### Assignment
Look through the entries below. Report each line that has the word "along" in it.

══════

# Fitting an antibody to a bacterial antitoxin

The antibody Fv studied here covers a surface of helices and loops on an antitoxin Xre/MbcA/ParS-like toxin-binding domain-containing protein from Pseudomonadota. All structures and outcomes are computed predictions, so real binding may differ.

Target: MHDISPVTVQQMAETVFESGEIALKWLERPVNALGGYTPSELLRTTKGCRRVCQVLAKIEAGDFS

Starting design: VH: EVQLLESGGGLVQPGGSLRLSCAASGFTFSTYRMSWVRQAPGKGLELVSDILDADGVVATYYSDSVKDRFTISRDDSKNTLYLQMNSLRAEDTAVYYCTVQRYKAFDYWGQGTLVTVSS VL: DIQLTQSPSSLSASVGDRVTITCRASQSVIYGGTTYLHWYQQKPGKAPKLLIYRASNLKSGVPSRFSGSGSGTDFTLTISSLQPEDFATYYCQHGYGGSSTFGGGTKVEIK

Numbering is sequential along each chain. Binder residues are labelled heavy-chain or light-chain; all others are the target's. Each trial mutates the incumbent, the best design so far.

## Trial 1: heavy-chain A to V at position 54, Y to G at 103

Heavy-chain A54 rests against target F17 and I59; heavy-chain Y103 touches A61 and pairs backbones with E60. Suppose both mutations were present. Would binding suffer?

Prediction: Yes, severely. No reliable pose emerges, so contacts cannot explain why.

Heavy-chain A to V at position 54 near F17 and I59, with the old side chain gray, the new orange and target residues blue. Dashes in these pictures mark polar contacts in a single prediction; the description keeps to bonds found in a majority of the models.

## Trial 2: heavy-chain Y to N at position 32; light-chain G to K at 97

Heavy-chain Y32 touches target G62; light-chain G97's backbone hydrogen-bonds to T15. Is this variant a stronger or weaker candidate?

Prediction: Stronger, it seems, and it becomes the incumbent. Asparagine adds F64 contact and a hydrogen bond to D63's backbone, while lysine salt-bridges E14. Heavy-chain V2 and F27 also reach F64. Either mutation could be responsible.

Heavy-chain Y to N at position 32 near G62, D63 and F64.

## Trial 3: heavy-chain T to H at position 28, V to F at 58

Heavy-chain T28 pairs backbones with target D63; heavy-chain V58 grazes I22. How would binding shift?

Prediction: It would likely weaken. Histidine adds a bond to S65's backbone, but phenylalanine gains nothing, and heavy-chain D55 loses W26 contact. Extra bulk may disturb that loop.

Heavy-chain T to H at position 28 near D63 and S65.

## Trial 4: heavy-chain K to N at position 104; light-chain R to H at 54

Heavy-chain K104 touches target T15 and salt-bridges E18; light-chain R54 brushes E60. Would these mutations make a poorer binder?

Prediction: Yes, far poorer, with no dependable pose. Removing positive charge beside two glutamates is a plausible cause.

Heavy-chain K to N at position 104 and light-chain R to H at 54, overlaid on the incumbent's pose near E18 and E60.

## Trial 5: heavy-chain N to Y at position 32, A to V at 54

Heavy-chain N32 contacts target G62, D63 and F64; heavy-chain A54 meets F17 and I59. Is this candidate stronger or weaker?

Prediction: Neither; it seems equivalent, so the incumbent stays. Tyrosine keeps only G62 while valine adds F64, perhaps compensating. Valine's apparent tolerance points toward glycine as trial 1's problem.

══════

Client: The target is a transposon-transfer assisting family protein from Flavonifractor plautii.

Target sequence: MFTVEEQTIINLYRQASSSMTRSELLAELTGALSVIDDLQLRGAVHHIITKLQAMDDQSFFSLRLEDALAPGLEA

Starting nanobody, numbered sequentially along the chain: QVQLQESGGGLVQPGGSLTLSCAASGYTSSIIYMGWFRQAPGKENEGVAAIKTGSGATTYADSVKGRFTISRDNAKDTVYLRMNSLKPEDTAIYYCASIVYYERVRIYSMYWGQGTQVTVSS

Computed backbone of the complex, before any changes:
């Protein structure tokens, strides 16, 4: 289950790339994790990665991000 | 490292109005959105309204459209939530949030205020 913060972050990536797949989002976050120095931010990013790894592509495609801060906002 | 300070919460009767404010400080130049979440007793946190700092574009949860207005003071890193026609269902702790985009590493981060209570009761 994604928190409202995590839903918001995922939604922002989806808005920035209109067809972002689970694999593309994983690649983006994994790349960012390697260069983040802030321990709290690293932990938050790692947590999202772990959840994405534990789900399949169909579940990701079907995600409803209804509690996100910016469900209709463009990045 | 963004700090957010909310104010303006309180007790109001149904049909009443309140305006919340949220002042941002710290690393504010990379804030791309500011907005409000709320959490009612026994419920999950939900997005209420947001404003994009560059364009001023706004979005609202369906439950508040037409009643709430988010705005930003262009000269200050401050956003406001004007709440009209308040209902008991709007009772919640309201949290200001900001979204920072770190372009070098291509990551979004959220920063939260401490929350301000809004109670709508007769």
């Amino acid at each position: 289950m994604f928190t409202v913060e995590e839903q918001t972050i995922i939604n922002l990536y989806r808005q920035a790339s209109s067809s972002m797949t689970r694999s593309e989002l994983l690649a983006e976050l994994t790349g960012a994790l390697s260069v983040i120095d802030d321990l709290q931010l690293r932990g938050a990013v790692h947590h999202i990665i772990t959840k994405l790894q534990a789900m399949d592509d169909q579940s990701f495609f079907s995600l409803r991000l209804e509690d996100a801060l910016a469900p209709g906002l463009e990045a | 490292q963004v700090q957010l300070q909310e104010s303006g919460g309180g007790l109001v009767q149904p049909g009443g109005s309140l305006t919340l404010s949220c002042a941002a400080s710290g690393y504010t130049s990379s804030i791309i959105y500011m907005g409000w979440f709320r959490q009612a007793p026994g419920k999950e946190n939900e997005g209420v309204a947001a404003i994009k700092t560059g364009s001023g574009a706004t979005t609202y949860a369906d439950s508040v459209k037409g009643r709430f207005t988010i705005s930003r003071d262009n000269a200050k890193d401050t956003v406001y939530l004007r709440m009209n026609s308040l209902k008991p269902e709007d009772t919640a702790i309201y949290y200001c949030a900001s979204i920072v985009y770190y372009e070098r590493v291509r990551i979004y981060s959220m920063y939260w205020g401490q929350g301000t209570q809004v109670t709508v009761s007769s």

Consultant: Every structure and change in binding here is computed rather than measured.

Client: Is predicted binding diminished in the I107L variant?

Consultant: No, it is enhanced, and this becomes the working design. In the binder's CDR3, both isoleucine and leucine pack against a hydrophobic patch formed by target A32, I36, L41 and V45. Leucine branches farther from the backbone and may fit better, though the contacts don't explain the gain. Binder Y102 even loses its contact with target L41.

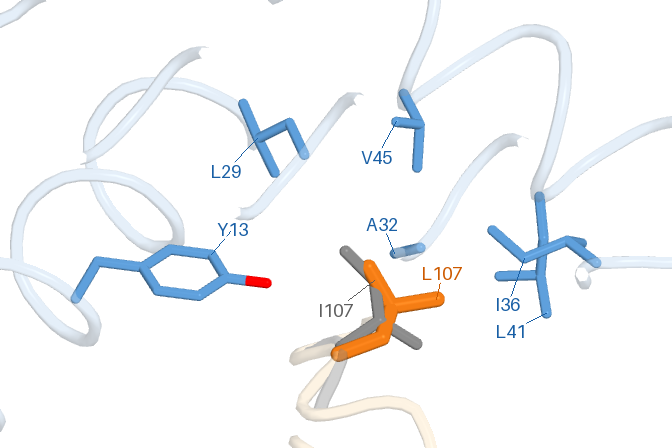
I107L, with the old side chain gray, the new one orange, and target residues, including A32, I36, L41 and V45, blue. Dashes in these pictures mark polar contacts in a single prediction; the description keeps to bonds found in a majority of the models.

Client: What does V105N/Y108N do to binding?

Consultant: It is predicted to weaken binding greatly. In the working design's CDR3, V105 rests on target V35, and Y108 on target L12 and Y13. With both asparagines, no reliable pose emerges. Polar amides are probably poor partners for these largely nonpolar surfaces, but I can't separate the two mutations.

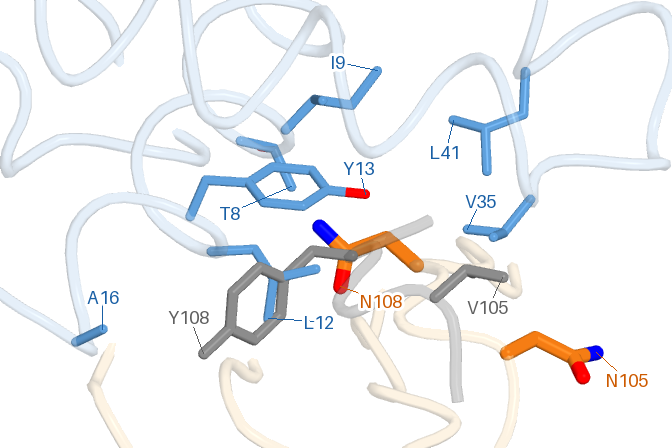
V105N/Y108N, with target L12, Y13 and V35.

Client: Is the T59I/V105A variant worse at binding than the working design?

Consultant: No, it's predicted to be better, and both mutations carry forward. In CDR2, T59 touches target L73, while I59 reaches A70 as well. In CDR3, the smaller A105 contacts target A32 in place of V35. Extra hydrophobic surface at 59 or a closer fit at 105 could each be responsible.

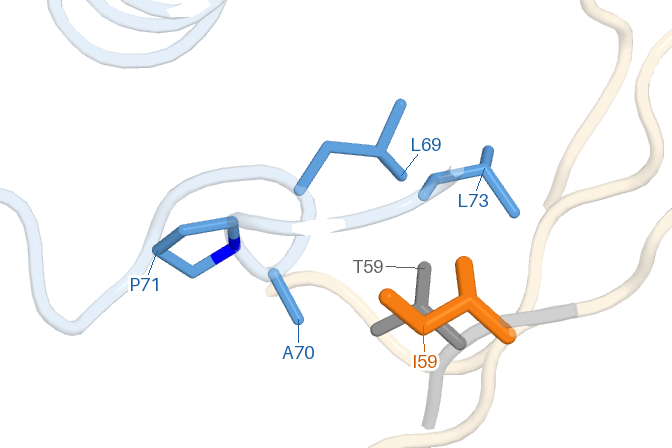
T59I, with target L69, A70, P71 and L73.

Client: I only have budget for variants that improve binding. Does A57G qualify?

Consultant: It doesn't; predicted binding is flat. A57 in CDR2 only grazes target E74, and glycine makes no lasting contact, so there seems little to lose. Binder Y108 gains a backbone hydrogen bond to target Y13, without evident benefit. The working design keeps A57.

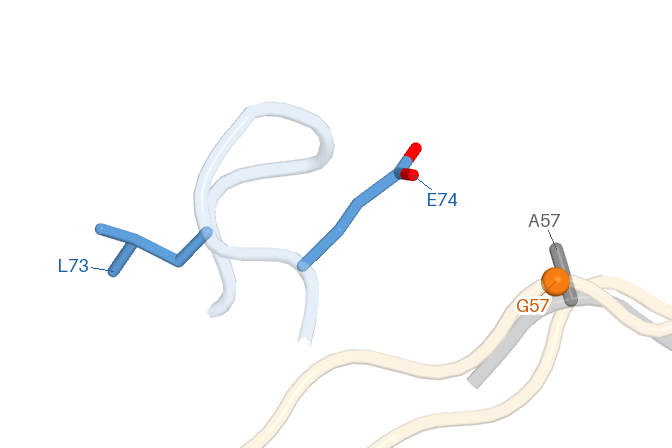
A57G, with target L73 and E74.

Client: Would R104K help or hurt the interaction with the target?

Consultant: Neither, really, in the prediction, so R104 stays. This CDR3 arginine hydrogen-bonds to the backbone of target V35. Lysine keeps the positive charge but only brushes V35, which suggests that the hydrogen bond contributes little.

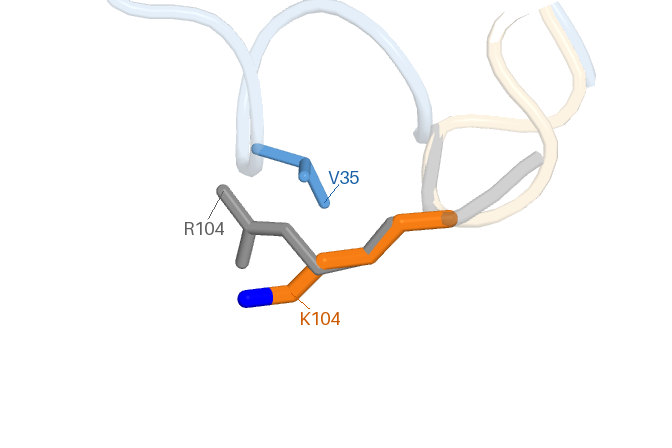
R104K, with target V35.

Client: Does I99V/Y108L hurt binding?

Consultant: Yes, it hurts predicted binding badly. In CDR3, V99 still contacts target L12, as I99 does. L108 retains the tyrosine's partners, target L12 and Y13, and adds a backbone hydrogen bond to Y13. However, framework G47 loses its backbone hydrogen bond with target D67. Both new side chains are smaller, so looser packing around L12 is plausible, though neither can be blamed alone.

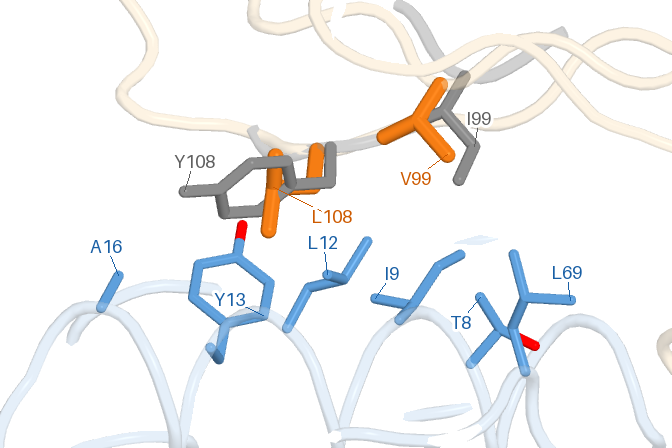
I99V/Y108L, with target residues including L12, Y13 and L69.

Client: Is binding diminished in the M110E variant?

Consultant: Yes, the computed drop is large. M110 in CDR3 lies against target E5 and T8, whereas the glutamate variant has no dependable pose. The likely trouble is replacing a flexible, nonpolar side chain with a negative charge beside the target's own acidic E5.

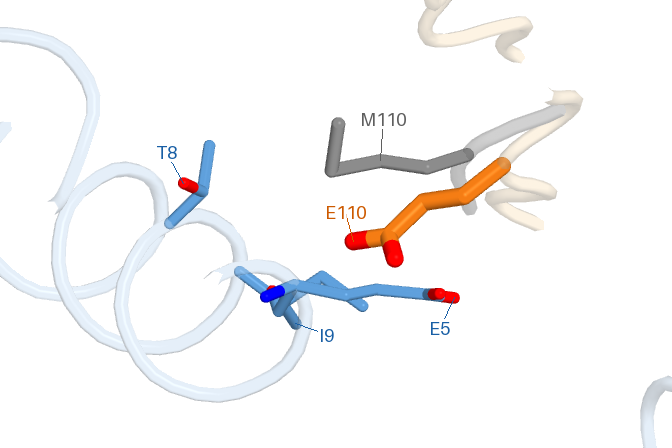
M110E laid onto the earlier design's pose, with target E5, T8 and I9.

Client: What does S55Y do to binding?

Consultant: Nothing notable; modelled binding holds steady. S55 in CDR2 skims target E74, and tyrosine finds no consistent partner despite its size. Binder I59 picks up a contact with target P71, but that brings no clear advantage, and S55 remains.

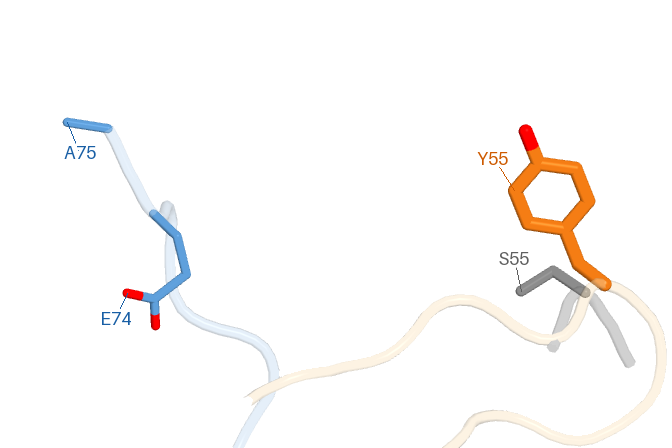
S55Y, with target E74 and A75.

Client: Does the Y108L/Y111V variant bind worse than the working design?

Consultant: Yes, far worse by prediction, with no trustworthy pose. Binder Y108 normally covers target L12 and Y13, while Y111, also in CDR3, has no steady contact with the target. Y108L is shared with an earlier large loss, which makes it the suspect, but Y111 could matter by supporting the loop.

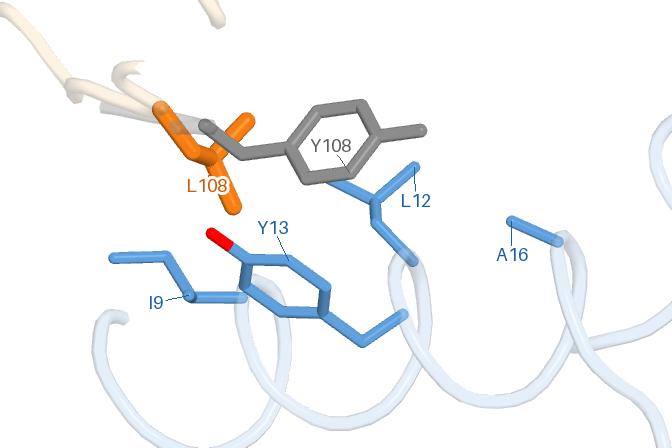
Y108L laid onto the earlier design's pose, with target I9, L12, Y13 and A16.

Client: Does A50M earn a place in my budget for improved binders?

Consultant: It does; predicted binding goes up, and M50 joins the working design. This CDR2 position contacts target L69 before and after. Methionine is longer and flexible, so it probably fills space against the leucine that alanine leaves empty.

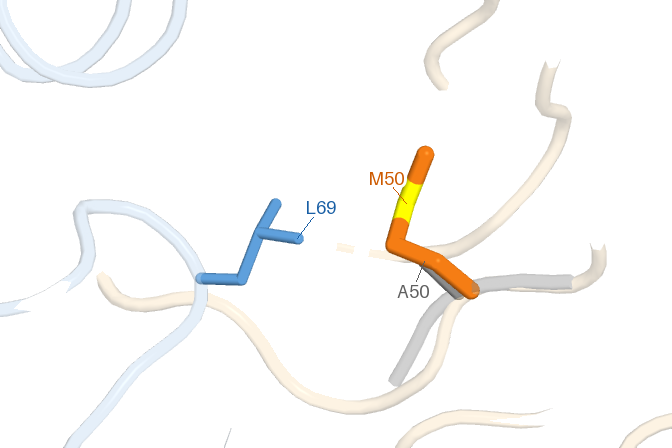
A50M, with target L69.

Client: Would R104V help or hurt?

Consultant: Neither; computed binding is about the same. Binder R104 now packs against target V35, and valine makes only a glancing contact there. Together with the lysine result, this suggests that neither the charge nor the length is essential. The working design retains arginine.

══════

### Reply to the task
Numbering is sequential along each chain. Binder residues are labelled heavy-chain or light-chain; all others are the target's. Each trial mutates the incumbent, the best design so far.
Starting nanobody, numbered sequentially along the chain: QVQLQESGGGLVQPGGSLTLSCAASGYTSSIIYMGWFRQAPGKENEGVAAIKTGSGATTYADSVKGRFTISRDNAKDTVYLRMNSLKPEDTAIYYCASIVYYERVRIYSMYWGQGTQVTVSS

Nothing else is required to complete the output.